All of the obvious reasons why metaphors make great names didn’t quite satisfy the experimental psychologist in me. I saw client after client respond to metaphorical names with an unmistakable twinkle in their eyes. And I knew if we so commonly turn to metaphors as a form of expression, there must be a more significant explanation for their power. There must be something happening on a deeper, cognitive level when we use or hear other people use a metaphor.

That something became clear when I found a journal article in Psychonomic Society that proposes metaphors play a unique social and emotional role in our lives. The researchers questioned whether metaphors create social bonds and help us understand others’ intentions. More specifically, whether the act of processing a metaphor actually enhances our ability to infer what a person is thinking or feeling.

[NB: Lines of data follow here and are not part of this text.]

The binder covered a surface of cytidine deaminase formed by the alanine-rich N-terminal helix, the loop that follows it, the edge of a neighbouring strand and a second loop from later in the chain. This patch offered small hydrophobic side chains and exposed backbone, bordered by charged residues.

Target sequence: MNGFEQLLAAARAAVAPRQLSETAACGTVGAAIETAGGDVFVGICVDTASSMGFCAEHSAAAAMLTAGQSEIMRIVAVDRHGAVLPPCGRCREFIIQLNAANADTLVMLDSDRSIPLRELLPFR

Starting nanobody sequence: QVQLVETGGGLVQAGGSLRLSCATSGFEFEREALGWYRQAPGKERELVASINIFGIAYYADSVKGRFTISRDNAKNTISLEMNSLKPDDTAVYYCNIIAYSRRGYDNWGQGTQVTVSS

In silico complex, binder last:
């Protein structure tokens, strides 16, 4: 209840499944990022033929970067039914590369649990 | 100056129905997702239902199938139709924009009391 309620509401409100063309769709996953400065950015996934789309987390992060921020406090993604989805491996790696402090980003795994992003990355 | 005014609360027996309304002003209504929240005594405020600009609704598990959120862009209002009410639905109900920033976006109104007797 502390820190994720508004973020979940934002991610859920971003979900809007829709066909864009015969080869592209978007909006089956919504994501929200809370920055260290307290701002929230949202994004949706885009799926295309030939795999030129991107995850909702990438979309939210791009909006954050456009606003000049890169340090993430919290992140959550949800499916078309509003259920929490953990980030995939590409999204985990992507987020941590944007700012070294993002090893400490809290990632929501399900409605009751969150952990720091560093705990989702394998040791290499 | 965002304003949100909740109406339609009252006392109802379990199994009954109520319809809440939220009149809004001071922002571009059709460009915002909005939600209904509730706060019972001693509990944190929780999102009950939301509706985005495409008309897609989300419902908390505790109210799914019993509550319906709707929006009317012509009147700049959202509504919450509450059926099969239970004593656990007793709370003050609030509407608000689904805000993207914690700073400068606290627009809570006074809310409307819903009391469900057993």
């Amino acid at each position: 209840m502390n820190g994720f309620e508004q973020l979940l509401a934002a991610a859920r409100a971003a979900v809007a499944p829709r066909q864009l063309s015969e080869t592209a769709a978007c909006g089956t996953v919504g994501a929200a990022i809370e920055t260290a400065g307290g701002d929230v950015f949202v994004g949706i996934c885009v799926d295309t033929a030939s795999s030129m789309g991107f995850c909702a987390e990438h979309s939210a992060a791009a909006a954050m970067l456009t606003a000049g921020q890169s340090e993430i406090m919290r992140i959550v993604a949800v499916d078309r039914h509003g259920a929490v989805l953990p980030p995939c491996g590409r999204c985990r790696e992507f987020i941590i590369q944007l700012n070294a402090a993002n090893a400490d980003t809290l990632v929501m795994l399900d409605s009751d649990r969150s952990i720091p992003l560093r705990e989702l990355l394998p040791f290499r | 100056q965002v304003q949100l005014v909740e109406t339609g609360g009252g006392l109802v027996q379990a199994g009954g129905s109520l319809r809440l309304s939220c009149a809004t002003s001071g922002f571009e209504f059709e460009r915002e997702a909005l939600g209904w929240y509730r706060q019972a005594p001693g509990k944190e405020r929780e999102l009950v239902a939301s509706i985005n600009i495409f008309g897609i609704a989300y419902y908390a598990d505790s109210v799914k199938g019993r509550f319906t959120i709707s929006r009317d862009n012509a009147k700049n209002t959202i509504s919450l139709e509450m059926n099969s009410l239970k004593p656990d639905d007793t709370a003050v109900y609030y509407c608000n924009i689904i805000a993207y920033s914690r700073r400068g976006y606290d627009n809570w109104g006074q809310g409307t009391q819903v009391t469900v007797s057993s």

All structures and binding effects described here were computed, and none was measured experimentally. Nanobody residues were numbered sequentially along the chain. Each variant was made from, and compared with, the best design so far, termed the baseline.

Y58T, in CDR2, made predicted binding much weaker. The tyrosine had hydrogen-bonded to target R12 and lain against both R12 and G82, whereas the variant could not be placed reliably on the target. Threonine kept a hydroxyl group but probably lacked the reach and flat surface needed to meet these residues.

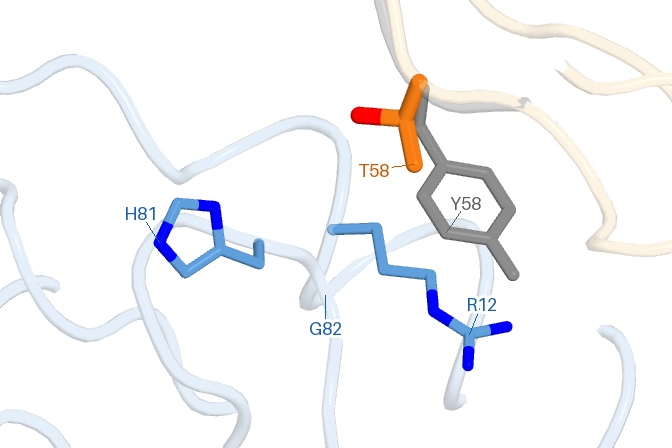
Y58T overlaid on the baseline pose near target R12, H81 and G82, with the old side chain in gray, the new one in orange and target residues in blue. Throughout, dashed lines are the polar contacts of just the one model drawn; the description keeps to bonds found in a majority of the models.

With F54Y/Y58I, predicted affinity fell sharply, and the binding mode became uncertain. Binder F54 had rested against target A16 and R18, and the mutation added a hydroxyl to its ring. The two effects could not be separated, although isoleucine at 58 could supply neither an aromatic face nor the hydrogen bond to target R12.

The study is rather complex, but here is a quick rundown. In the first experiment, participants read short stories about two friends. One story ended with a friend making a literal statement. The other story ended with a friend making a metaphorical statement. For example, Maria liked her friend Julia’s idea, so she said “what a very good idea” (the literal), or she said “what a gem of an idea” (the metaphor).

Participants answered a series of questions about how close the two friends were to each other. Closeness indicates intimacy. They were then asked to complete a test called the Reading the Mind in the Eyes Test (RMET). It measures one’s ability to gauge mental state from subtle facial expressions. You match a cropped black-and-white photo of the eye region to its mental state description (i.e., serious, ashamed, bewildered, alarmed). And you do it 36 times.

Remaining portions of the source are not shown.